TC4钛合金激光焊接接头组织及耐蚀性研究

采用光纤激光器对4 mm TC4板材进行对接试验，研究了焊接接头各个区域的组织特点、硬度变化及耐蚀性差异，探究显微组织对硬度及耐蚀性的影响。研究表明，焊接接头焊缝截面形貌为T形，存在少量气孔。焊缝存在粗大的原β柱状晶，晶内组织为细小的马氏体α′相；熔合线附近观察到贯穿热影响区和焊缝的原β柱状晶；热影响区组织为等轴晶，晶内组织为马氏体α′相、少量原始α相和原始β相。焊接接头的显微硬度从母材到焊缝呈现逐渐增加的趋势，至焊缝中心达到最高，约为母材的1.78倍。焊缝显微硬度也存在差异，从焊缝顶端至焊缝底端呈现不断下降的趋势。电化学测试结果表明，焊缝的Rct值分别是母材和热影响区的4.32倍和2.58倍，且具有最高的自腐蚀电位和最小的电流密度，表征为最优耐蚀性。
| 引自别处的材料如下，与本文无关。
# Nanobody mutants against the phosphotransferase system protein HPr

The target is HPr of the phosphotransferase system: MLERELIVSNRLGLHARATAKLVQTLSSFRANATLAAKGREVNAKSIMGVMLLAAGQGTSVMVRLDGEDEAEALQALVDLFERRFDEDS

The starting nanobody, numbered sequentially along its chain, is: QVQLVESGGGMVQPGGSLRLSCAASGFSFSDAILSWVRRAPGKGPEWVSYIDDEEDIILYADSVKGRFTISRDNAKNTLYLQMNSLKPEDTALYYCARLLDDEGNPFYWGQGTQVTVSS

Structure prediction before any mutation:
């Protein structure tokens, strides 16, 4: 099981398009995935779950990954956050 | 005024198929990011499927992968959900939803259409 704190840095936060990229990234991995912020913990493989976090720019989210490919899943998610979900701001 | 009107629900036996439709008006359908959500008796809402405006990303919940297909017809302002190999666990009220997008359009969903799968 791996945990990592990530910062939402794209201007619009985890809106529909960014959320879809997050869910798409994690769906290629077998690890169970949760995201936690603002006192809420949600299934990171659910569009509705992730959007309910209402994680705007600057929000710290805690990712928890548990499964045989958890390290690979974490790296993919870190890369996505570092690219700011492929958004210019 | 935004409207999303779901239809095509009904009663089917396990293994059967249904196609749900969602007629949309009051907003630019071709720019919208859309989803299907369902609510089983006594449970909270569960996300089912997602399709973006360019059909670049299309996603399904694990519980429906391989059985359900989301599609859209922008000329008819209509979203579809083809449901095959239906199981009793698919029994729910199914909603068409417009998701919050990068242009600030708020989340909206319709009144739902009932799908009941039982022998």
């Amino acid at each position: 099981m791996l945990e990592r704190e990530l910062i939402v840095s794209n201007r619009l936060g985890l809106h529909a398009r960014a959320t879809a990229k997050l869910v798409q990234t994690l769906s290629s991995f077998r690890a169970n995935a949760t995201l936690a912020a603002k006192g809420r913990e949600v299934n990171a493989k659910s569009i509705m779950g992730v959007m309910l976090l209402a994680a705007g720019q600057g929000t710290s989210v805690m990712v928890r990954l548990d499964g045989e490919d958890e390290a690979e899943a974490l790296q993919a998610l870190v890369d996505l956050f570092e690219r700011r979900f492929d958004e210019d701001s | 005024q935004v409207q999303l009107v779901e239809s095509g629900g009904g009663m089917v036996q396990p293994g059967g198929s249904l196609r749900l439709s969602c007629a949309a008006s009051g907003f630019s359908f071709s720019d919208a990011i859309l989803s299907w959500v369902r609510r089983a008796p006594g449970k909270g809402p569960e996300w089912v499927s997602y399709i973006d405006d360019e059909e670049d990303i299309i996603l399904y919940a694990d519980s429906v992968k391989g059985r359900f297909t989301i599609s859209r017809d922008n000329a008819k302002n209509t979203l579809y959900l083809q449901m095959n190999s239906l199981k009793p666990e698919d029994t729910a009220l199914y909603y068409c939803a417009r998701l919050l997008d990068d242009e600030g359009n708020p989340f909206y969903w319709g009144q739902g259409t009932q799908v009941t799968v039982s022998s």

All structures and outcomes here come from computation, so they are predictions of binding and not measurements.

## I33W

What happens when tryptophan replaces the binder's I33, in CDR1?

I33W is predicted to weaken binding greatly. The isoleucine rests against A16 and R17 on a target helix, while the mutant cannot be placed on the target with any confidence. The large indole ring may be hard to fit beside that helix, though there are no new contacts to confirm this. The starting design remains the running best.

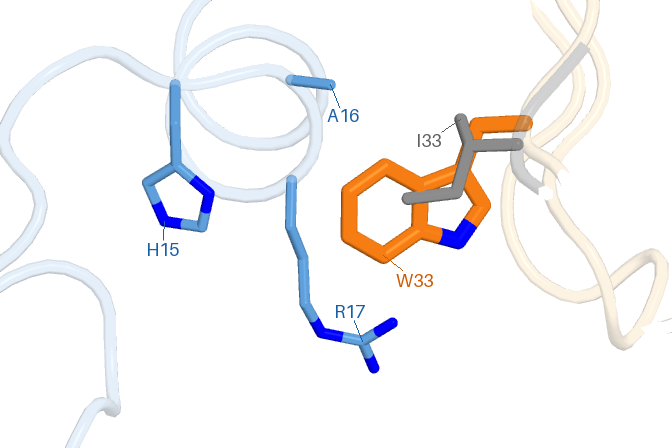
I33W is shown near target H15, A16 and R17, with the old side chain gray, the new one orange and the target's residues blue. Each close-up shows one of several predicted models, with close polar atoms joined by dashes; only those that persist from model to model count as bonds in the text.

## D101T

Microstructure and Corrosion Resistance of TC4 Titanium Alloy Laser Welded Joints

The butt welding test of 4 mm TC4 plate was carried out by fiber laser. The microstructure characteristics, hardness changes and corrosion resistance differences of each area of welded joints were studied, and the influence of microstructure on hardness and corrosion resistance was explored. The research shows that the weld section morphology of the welded joint is T-shaped and there are a few pores. There are coarse β columnar crystals in the weld, and the microstructure is fine martensite α′ phase. β columnar crystals throughout the heat affected zone and weld are observed near the fusion line. The microstructure of the HAZ is equiaxed, and the in-grain microstructure is martensite α′ phase and a small amount of original α phases and β phases. The microhardness of the welded joint increases gradually from the base metal to the weld, and reaches the highest at the weld center, which is about 1.78 times of the base metal. There are also differences in the microhardness of the weld, which shows a decreasing trend from the top to the bottom of the weld. The electrochemical test results show that the Rct of the weld is 4.32 times of that of the base metal and 2.58 times of that of the heat affected zone, and it has the highest self-corrosion potential and the smallest current density, which characterize the optimal corrosion resistance.